§ REQUIREMENT
Below are lines of records; copy exactly those from the one containing "User: Suppose we" through the one containing "User: How does", leaving the pictures behind.

§ EXTRACTED ENTRIES
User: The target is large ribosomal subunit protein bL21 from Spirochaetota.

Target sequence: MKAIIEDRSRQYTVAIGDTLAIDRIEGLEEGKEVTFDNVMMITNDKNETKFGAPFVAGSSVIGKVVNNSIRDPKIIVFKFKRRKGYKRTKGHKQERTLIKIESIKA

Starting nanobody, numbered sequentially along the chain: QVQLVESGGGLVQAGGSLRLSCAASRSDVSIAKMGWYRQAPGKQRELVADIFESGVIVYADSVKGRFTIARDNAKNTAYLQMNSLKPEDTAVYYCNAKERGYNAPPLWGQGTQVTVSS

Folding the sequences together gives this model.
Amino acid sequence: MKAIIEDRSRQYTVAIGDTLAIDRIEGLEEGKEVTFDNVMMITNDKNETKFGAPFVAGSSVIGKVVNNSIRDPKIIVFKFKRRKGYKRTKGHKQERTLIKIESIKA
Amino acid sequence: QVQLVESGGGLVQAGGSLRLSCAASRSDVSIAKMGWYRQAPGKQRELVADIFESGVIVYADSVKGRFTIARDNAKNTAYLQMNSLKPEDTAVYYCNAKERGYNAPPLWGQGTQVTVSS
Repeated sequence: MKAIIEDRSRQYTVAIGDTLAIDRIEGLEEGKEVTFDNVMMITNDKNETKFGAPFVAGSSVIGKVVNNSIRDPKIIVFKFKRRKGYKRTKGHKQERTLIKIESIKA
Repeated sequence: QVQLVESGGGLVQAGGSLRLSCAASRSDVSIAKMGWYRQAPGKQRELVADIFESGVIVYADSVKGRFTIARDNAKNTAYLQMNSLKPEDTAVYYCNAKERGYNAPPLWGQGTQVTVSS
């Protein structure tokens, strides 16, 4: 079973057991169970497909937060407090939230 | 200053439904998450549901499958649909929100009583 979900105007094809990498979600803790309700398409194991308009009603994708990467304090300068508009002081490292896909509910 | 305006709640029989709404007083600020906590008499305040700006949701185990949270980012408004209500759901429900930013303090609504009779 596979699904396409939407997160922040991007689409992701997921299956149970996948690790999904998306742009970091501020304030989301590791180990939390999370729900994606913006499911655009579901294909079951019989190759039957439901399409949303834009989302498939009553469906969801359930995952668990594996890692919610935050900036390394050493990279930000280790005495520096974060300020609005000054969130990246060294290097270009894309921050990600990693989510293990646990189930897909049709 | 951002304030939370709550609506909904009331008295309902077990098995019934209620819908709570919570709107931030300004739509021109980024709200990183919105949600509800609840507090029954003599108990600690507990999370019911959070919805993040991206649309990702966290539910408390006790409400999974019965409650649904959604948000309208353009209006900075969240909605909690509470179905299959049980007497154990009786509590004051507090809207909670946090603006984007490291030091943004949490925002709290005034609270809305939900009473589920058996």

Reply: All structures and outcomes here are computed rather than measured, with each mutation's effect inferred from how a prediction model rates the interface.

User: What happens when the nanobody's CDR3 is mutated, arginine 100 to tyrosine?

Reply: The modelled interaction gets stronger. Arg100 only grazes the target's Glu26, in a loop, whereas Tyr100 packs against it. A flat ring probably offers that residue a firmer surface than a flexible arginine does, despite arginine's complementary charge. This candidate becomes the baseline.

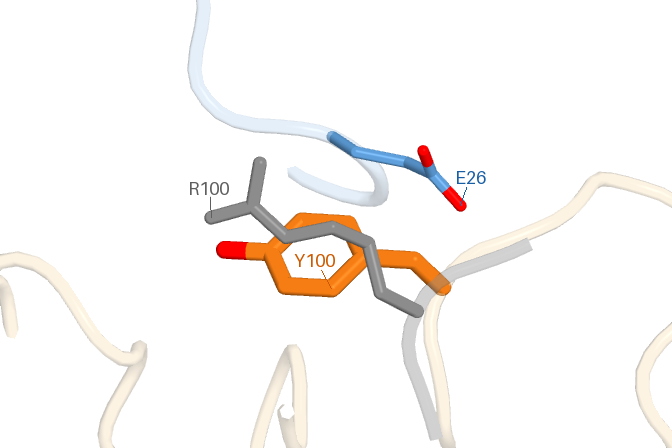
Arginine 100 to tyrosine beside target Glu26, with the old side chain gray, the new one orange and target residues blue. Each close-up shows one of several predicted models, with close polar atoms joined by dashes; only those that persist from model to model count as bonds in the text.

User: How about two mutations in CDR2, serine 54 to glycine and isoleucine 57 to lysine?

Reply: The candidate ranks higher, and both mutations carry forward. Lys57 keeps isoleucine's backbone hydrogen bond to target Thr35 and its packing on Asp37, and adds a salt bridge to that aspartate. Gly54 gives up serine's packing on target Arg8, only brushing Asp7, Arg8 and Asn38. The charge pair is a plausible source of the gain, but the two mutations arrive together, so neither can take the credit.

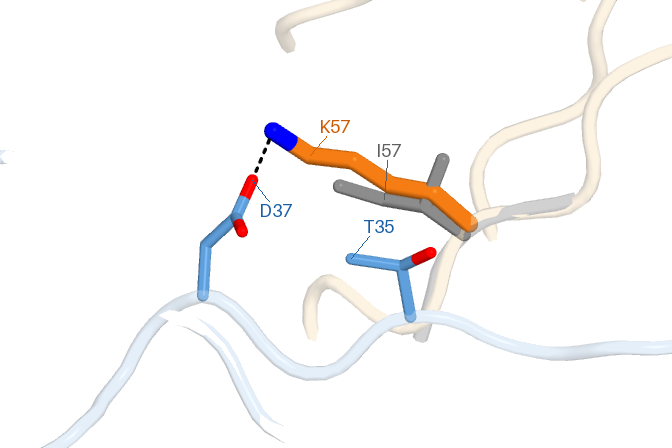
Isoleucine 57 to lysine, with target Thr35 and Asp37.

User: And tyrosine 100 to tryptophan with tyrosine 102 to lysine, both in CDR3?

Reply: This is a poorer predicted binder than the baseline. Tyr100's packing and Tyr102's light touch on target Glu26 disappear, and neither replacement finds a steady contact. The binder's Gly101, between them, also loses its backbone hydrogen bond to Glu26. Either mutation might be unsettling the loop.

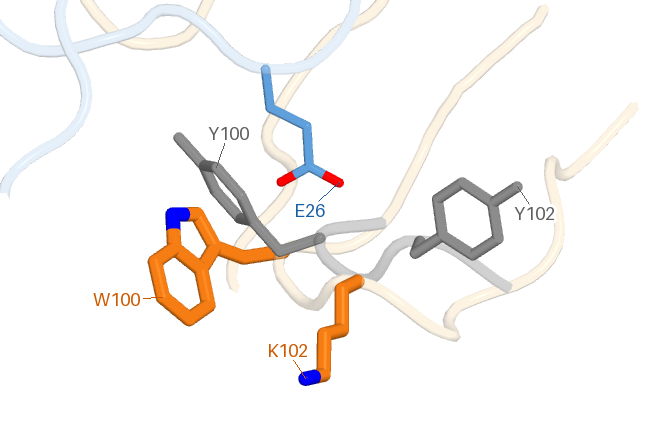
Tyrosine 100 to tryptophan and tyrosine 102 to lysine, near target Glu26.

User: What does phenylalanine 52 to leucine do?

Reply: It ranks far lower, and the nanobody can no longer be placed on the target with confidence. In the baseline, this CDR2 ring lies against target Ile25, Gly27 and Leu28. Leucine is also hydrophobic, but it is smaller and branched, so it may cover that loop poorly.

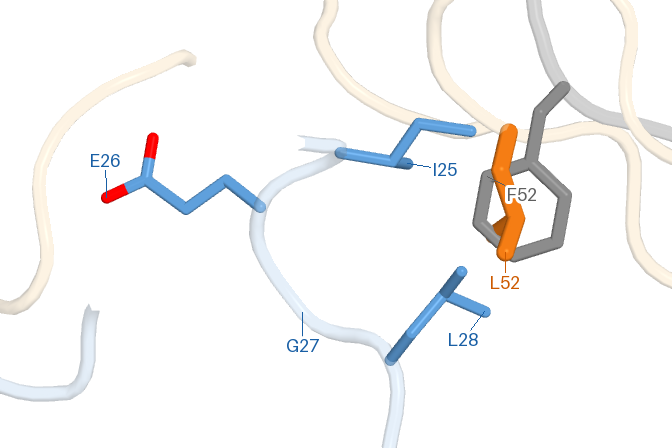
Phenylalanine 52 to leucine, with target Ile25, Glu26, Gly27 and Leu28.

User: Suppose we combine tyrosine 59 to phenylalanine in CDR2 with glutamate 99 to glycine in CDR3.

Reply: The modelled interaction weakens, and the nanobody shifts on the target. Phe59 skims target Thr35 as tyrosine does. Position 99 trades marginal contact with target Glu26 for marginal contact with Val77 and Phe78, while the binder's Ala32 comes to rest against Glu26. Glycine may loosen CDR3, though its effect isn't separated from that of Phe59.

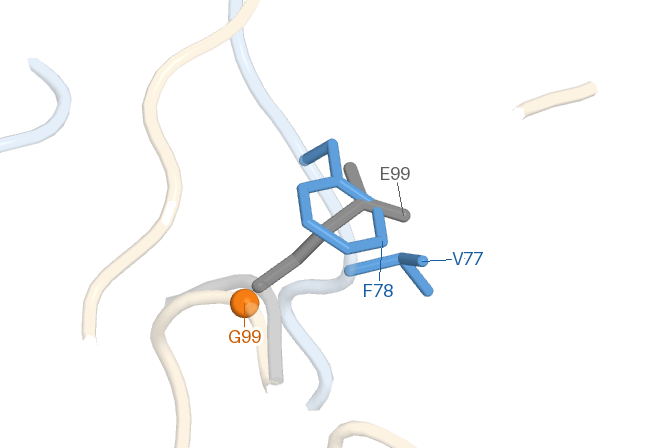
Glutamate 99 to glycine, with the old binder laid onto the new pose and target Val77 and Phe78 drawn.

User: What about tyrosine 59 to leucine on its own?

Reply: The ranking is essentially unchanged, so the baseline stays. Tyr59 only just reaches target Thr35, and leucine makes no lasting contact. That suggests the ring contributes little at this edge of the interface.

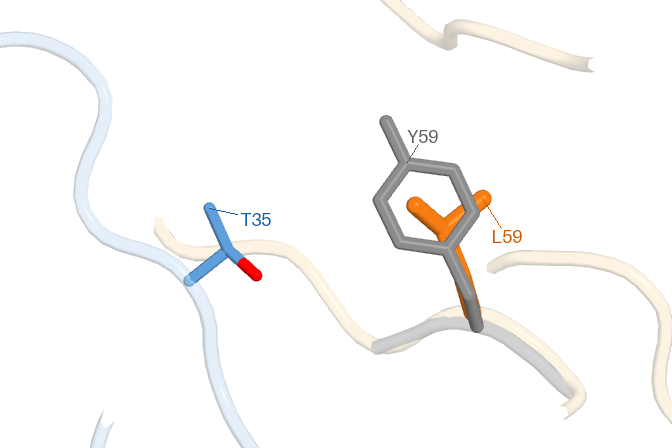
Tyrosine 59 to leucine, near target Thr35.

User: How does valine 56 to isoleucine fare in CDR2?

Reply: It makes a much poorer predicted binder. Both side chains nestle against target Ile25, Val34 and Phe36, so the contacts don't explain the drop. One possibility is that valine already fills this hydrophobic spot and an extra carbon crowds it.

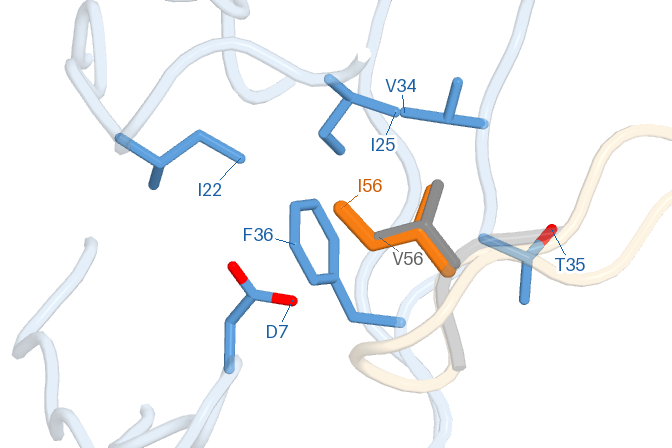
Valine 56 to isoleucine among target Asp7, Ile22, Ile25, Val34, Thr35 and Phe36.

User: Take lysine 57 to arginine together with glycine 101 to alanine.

§ RESULT OF THE EXERCISE
User: Suppose we combine tyrosine 59 to phenylalanine in CDR2 with glutamate 99 to glycine in CDR3.

Reply: The modelled interaction weakens, and the nanobody shifts on the target. Phe59 skims target Thr35 as tyrosine does. Position 99 trades marginal contact with target Glu26 for marginal contact with Val77 and Phe78, while the binder's Ala32 comes to rest against Glu26. Glycine may loosen CDR3, though its effect isn't separated from that of Phe59.

Glutamate 99 to glycine, with the old binder laid onto the new pose and target Val77 and Phe78 drawn.

User: What about tyrosine 59 to leucine on its own?

Reply: The ranking is essentially unchanged, so the baseline stays. Tyr59 only just reaches target Thr35, and leucine makes no lasting contact. That suggests the ring contributes little at this edge of the interface.

Tyrosine 59 to leucine, near target Thr35.

User: How does valine 56 to isoleucine fare in CDR2?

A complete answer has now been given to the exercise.